As a caregiver, you may feel that you haven’t given enough, as there’s always more that needs to be done. Feeling unsettled or not up to the task is common, even though you know that nobody can do everything. It’s all too easy to lose sight of how much you actually do.
The love you offer, your supportive thoughts and everyday kindnesses mean the world to the parent you care for. But you must never forget – you cannot give what you do not possess. Giving what you have to give is all anyone can ask of you.
In your heart, you know you are doing your very best. By learning to be at peace with yourself you will help to build your strength to face tomorrow’s challenges.

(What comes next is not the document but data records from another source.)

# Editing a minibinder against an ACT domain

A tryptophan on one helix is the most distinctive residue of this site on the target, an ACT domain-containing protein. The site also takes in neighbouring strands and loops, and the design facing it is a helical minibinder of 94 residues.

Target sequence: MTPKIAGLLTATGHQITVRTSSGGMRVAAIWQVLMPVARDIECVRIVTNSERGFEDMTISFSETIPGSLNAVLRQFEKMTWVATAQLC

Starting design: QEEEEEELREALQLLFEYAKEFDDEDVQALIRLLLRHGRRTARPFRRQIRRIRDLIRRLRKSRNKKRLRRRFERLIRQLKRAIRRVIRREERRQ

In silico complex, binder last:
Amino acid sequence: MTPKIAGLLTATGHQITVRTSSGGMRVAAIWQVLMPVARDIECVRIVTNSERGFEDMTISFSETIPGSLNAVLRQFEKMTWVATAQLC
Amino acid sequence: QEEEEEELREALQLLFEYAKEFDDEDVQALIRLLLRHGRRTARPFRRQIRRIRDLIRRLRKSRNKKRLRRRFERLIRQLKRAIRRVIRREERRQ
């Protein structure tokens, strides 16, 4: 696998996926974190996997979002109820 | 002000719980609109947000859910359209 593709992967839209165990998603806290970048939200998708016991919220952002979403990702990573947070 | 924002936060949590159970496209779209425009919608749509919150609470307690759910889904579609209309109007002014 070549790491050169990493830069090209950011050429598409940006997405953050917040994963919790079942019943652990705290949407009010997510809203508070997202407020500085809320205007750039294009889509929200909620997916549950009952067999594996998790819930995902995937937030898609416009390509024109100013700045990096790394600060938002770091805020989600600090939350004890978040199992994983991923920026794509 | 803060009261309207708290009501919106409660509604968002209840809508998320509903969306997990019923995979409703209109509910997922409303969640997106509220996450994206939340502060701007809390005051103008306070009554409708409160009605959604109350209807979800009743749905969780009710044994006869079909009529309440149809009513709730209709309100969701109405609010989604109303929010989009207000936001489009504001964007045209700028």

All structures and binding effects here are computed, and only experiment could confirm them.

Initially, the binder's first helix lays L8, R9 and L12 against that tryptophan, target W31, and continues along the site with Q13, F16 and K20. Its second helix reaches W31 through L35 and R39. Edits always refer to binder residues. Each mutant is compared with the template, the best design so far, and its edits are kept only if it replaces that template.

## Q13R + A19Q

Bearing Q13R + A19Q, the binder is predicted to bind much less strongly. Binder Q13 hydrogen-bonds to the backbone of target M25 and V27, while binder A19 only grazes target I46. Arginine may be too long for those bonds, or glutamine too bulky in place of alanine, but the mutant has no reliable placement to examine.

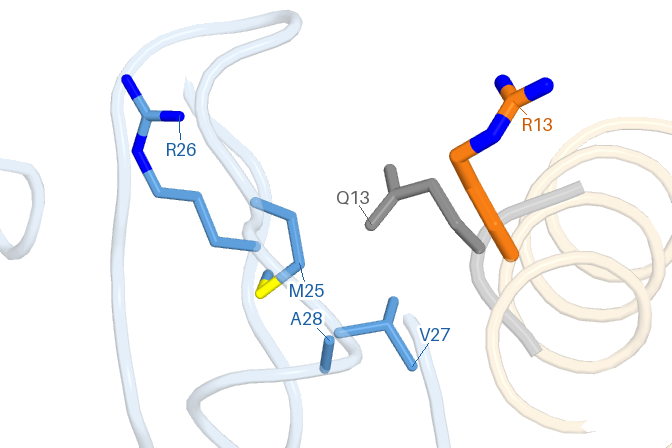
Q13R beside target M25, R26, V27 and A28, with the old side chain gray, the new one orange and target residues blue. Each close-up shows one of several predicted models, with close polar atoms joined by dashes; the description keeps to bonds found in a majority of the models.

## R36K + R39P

My mother has advanced Parkinson’s disease and lives in my home. Sometimes I feel useless because I can’t help her. Recently, the only way I could describe my feelings was that for the first time in my life I was without joy or hope.
My mother’s sister asked me why I felt that way. When I told her it was because I couldn’t help mom, she said you mean ‘cure’ her. Then she opened my eyes to the help I give mom everyday. She said that I provided warmth, love, support, kindness, comfort, shelter – her words, ‘everything that was within my power to give.’
I had always thought that my contributions were insignificant. That I just did what needed to be done. I know now that I haven’t failed, that no one expected me to ‘cure’ mom, just to be there for her when she needed me.
My aunt helped me see how much I’ve brought to mom’s life. I finally realized that what I considered minor kindnesses meant the world to her. Understanding the reality of what I can and cannot do is very comforting. It helps me realize that what I do makes a very large difference in my mother’s life.
The small miracles continue even today. I often feel my parents’ presence at critical moments that some would consider ridiculous if I told about them about such things. Sometimes I find joy in remembering the poignant moments and amazing things that brought us closer. I would not have missed that for the world, as odd as that sounds.